GPUs are the Unlikely Secret Making Cars Much Smarter

In a recent interview with TIME, NVIDIA’s senior director of automotive Danny Shapiro shares how the company’s innovations in gaming graphics are well-suited to the needs of autonomous vehicles. Driverless cars, which take passengers from A to B with minimal human input, are already hitting American roads. A variety of automakers and technology firms are experimenting with driverless technology, ranging from entirely driver-free vehicles to driver-assist functions like automatic lane following.
There are over 8 million cars on the road with NVIDIA technology inside, ranging from Audis to BMWs to Hondas and Minis. Tesla Motors is one of our flagship customers, with their 17-inch touchscreen.
In regards to the time when NVIDIA made the jump from powering vehicles’ screens to enabling automated driving, he added, “graphics processors are not just used for graphics. If you look at data centers now, high performance computing has turned to the GPU. Massive number crunching, parallel processing, everything from natural language processing to people like Shazam to Facebook doing image recognition, all these kinds of high performance computing tasks are happening on the GPU. And so we’re able to do the same kinds of very advanced processing in the car as well.”

Self Park DRIVE PX
Self Parking Capabilities: For a car to park itself, it needs to build a 3D map of nearby objects in real time.
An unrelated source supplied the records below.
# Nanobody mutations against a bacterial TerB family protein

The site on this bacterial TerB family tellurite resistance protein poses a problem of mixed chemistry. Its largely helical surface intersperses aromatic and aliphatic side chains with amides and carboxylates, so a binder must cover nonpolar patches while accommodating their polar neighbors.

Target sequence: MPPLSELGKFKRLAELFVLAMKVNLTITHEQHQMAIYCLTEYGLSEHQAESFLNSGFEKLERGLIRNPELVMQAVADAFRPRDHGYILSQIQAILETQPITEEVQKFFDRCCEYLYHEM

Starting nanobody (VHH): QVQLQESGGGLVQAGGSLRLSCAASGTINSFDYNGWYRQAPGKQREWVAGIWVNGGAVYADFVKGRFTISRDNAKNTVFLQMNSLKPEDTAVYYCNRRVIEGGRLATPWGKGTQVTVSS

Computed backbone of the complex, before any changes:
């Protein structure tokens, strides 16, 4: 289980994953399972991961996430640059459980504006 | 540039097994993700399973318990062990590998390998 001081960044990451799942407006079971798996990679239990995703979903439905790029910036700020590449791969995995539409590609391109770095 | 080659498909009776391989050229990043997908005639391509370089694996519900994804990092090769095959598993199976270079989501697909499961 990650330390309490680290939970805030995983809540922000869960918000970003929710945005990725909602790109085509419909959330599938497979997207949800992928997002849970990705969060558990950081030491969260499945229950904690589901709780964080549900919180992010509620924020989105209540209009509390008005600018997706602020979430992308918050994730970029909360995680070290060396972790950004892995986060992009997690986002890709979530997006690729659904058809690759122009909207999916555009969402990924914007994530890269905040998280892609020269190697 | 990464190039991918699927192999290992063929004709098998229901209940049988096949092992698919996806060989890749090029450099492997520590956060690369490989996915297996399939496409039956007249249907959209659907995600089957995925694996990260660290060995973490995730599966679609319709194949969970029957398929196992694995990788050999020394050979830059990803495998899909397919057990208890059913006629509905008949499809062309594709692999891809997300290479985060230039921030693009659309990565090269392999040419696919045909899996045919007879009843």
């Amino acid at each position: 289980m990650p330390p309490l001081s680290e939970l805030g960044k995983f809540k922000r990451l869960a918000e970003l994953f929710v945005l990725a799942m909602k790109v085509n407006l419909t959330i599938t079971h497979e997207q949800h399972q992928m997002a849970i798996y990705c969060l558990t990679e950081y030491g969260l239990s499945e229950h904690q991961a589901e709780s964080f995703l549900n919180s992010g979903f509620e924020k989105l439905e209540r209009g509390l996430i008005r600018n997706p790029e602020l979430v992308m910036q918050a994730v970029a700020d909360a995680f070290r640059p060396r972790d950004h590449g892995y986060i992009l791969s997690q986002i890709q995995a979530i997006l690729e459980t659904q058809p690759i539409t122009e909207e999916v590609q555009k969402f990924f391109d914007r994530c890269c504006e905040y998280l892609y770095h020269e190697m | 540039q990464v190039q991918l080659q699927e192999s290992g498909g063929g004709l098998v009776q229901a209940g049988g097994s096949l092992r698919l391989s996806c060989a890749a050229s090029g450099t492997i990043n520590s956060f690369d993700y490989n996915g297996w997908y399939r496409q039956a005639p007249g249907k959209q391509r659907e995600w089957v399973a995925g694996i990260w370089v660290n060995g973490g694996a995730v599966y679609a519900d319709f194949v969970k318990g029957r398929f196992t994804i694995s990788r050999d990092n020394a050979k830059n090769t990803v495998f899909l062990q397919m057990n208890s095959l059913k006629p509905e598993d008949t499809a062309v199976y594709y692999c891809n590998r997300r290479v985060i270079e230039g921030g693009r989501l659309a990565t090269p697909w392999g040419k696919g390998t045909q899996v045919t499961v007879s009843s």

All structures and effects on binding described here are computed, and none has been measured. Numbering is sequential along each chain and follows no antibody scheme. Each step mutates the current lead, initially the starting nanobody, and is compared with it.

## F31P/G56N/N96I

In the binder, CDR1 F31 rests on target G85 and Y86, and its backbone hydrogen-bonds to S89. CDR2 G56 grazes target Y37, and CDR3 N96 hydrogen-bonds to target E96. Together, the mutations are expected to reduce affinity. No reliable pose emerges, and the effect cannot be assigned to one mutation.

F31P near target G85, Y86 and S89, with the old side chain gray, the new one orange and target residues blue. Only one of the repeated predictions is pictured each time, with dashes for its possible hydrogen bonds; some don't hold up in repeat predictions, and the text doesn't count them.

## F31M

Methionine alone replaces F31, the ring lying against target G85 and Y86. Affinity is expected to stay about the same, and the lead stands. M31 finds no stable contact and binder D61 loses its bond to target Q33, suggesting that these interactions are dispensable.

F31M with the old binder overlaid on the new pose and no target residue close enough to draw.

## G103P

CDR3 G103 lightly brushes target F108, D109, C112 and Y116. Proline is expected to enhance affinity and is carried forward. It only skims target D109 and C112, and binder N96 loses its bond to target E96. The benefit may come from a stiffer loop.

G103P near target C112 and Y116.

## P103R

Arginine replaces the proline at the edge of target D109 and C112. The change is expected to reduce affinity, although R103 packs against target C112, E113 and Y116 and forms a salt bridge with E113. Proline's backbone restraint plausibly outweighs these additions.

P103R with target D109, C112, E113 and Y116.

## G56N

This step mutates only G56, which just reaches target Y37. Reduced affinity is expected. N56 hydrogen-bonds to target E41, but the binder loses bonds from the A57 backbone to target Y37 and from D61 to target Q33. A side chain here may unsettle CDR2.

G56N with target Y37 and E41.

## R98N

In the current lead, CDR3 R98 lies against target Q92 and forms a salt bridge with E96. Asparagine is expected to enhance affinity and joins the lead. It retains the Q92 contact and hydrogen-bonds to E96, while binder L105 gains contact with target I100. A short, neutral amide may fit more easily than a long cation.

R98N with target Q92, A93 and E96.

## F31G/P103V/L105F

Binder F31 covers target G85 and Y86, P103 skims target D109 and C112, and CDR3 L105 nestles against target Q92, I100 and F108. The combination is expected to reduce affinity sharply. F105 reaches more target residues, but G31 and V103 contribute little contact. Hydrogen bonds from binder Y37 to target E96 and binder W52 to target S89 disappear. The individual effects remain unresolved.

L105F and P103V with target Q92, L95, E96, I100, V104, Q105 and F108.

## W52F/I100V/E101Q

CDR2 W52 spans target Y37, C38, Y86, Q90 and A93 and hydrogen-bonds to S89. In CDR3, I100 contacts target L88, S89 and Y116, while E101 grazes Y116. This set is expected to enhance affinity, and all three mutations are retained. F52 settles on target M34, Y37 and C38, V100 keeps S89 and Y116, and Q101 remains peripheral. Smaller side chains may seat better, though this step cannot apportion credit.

DRIVE PX delivers the massive processing power to enable techniques like structure-from-motion (SFM) and simultaneous localization and mapping (SLAM) from four surround-view cameras that cover the immediate area around the car. Additional cameras allow for greater distance coverage in forward and cross-traffic viewpoints.

Also mentioned is NVIDIA’s platform for vehicles, called DRIVE PX, which is a powerful auto-pilot car computer designed to run the deep neural networks that will enable a car to see, think, and learn featuring dual Tegra X1 processors and delivers 2.3 teraflops of performance.